Cannon planned the building so that it spreads outward to welcome different transportation modes—pedestrian, automobile, and helicopter—and inflects inward, creating two separate wings joined by a roof garden. Elevations facing the existing hospital complex feature an unapologetically utilitarian aesthetic worthy of their almost industrial context, while the side facing the water steps down gently in a series of layers that the architect likens to sedimentary deposits.
The Heart Hospital’s different layers allow for multiple entrances and approaches, as well as the ideal orientation of patient rooms. From the main drive, a new entry on grade leads to the emergency room loading zone, while a ramp leads up to the main public entrance.
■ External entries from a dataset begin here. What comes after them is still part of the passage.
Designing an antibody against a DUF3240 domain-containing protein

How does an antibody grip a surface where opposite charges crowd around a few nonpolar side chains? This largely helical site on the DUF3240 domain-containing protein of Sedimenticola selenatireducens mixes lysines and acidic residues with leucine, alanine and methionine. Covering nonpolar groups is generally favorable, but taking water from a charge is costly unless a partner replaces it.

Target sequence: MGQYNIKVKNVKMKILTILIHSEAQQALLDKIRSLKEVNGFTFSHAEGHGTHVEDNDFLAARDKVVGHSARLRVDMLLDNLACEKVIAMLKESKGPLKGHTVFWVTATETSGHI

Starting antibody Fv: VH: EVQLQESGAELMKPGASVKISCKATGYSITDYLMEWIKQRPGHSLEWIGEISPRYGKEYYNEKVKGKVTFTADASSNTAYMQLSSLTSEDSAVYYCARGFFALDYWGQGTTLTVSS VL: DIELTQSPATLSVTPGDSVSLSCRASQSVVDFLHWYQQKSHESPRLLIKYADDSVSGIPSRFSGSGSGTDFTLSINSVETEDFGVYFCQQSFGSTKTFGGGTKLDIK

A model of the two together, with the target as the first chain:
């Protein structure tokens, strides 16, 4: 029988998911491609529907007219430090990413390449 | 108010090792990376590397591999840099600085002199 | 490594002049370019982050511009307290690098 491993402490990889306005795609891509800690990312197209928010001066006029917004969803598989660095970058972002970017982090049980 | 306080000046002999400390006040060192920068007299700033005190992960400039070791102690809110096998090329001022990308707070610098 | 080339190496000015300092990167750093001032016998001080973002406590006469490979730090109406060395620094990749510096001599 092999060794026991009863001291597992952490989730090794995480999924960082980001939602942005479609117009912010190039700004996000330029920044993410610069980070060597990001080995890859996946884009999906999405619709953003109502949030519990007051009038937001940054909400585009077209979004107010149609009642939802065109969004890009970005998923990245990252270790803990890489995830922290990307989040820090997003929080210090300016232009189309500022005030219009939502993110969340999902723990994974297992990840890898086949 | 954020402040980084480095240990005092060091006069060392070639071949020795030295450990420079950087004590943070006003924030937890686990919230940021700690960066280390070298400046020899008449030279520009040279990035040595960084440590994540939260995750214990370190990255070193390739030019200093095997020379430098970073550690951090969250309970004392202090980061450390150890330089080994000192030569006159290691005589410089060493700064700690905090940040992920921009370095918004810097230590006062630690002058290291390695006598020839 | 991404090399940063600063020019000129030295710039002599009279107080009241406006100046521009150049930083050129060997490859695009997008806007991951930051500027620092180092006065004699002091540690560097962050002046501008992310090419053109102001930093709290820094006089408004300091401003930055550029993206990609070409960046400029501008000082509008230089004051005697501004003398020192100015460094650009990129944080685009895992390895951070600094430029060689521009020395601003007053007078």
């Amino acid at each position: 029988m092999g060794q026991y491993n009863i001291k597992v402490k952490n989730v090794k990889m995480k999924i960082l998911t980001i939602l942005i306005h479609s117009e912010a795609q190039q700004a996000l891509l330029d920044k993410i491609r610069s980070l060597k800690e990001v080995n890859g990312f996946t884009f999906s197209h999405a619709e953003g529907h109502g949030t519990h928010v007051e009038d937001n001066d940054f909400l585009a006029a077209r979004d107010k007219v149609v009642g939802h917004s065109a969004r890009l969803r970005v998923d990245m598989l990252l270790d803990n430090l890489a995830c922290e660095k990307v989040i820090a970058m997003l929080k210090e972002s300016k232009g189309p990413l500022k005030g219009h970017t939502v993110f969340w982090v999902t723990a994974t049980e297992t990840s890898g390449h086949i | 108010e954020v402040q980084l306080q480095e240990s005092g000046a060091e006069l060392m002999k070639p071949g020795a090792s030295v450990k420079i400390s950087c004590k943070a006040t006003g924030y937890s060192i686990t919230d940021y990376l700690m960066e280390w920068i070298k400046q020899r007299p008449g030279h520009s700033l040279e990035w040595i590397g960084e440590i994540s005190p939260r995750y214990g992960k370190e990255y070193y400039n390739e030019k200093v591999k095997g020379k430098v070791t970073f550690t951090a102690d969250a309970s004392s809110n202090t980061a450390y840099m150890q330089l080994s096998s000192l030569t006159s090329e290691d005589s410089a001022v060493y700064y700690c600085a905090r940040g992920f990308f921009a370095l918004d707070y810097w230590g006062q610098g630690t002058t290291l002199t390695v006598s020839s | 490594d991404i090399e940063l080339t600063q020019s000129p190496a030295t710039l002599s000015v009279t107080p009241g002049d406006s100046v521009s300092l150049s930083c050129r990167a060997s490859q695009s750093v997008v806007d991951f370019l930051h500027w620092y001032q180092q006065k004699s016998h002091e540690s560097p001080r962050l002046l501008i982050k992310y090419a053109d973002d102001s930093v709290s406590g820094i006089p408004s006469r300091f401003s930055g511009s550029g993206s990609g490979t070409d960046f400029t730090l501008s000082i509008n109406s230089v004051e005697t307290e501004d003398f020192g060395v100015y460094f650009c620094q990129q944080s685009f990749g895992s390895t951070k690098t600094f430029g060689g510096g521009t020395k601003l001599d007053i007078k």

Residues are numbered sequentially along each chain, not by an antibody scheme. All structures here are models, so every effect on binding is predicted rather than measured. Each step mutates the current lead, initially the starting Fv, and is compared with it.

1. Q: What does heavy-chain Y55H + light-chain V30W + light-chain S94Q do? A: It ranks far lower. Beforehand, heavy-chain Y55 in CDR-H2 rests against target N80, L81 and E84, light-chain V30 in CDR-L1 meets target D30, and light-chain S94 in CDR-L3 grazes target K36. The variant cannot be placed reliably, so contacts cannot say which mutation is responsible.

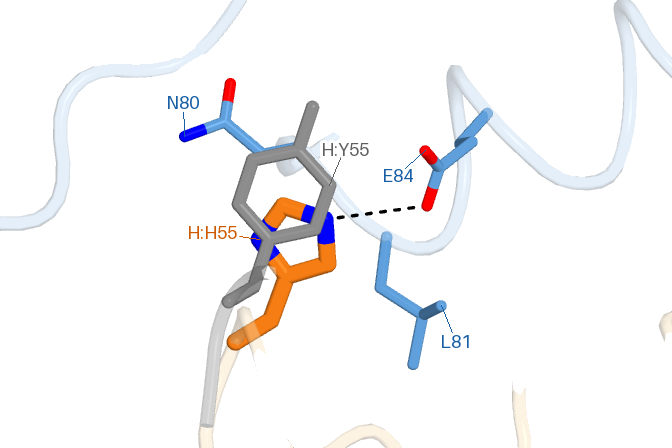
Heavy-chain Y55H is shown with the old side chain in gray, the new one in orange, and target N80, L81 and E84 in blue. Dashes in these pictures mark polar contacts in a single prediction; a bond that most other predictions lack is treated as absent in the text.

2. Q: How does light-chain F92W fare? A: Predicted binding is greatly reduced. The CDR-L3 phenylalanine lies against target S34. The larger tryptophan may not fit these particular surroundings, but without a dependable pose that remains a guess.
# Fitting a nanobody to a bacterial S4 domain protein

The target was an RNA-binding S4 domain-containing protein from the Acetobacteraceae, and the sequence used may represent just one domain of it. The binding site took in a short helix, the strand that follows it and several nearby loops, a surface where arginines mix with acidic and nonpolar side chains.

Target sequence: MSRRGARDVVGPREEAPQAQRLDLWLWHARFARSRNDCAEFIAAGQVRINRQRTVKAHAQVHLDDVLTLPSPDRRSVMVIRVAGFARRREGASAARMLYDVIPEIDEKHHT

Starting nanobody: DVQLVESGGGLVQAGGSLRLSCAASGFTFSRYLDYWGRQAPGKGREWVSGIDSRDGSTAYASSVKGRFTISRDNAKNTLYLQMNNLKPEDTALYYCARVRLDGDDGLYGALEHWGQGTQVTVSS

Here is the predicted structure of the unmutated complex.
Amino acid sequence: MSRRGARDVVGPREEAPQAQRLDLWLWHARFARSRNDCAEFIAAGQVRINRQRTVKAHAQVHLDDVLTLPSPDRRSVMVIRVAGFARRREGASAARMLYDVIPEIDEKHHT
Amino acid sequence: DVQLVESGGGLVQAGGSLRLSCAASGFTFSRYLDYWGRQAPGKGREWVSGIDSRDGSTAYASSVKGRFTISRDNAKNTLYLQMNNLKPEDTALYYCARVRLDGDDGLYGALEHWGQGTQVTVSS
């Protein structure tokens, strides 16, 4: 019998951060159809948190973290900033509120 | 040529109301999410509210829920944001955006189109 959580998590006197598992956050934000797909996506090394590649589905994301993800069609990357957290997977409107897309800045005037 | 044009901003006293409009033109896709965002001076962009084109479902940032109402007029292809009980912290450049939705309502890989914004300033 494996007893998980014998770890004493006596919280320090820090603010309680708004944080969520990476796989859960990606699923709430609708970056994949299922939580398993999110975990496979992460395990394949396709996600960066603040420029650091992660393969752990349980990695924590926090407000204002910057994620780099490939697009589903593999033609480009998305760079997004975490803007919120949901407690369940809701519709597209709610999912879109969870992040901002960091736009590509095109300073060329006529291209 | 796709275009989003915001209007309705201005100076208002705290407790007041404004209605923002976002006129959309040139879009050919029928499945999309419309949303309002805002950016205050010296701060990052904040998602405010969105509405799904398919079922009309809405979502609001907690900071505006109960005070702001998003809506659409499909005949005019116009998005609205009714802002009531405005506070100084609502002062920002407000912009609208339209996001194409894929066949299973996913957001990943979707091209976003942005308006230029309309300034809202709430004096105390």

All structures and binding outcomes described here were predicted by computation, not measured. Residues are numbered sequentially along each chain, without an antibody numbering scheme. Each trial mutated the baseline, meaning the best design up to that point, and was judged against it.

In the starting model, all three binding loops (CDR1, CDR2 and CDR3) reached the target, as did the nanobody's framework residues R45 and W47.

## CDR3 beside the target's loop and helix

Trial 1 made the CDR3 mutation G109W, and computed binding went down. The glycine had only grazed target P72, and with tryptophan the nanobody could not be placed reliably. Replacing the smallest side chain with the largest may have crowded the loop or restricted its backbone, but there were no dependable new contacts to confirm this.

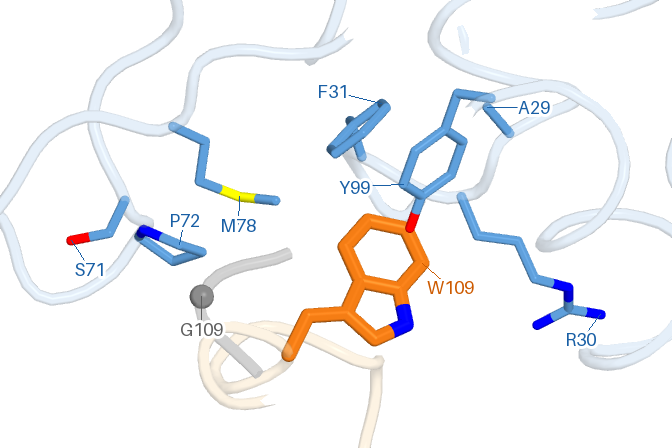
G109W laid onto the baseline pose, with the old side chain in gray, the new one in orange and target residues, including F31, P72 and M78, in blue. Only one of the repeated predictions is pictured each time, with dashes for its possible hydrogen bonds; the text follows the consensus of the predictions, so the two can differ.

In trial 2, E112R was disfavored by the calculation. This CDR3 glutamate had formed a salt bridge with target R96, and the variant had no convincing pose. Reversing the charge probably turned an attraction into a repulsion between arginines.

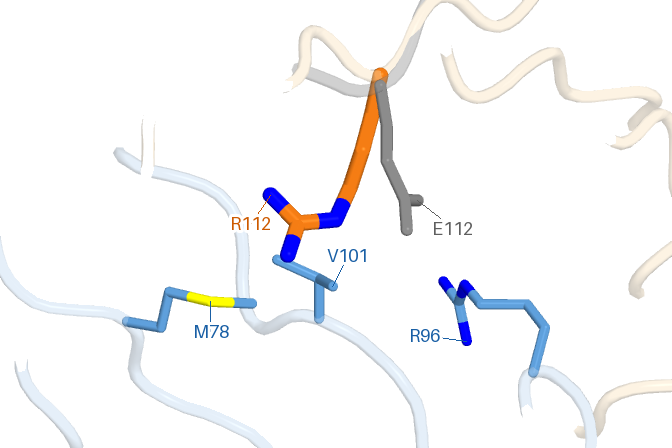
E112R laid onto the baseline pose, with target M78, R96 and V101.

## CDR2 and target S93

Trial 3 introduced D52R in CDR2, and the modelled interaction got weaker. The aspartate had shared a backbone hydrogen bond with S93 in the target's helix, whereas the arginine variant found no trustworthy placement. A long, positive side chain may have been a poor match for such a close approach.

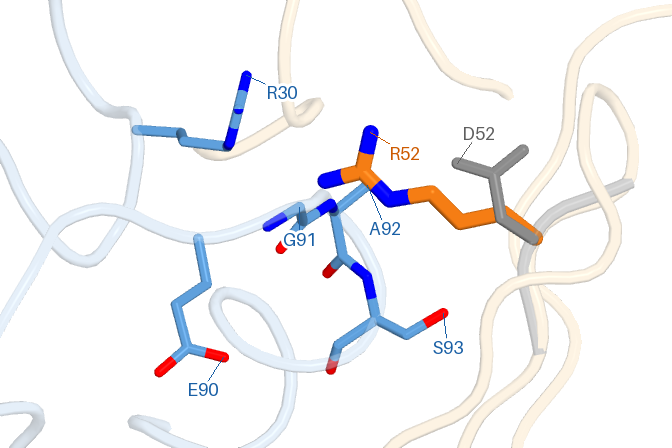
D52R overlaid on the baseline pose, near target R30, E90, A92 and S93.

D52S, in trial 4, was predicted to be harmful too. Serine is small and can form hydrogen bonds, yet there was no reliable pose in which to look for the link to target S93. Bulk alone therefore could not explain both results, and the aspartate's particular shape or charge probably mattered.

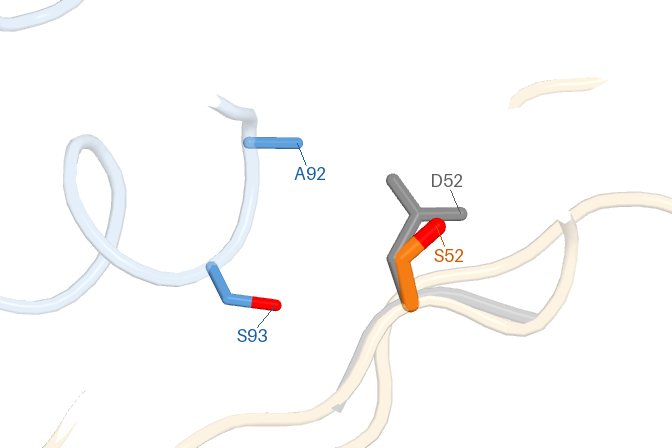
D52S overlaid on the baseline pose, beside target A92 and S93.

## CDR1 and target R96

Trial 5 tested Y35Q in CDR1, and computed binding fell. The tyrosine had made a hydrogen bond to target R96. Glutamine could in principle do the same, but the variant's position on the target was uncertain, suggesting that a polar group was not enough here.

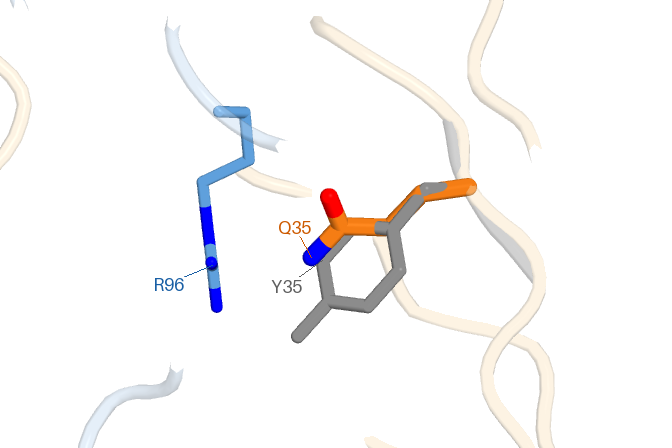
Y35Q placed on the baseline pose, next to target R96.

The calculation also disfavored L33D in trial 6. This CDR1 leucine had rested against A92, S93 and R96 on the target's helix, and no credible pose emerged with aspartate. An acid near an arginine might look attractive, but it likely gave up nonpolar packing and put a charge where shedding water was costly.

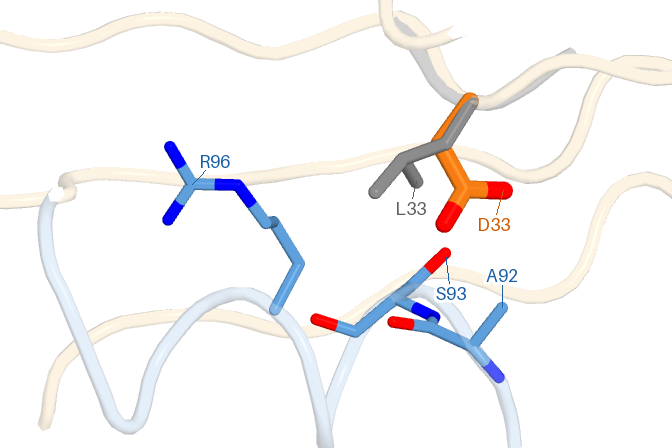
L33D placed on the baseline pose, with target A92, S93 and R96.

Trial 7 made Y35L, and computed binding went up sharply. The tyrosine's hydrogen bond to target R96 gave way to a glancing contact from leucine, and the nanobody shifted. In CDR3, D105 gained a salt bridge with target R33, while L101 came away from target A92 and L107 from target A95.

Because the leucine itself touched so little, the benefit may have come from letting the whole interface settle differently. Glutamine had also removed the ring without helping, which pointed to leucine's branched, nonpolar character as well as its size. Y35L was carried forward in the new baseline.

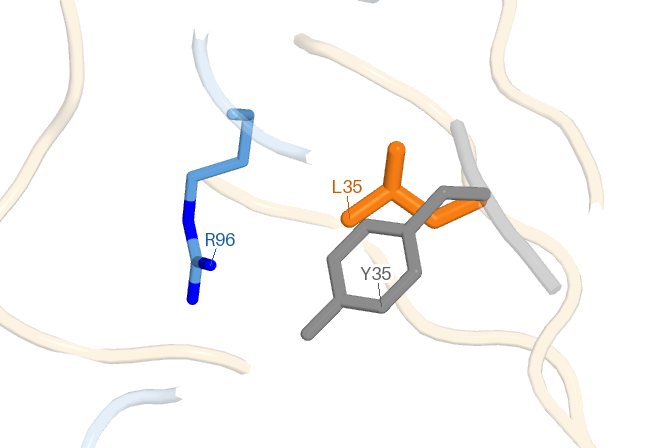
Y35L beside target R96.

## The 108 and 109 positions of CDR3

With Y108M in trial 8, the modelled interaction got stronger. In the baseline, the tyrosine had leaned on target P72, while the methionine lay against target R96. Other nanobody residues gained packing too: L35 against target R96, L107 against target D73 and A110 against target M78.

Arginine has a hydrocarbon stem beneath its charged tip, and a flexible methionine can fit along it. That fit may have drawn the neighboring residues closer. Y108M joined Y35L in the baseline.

Hovering above this public entrance, a freestanding helipad transcends its utilitarian purpose and becomes an icon for the hospital.
A multi-level, glass-walled lobby slips around the building’s circumference, connecting its two wings. Its transparency creates an immediate visual connection to the roof garden, the river, and the city skyline. Patient rooms define the building’s shape, bending and folding with fluidity to maximize light and views. Unlike the all-glass façade that faces the arrival court and helipad, the river façade features openings that the architect calculated to frame views for patients in panoramic horizontal slices.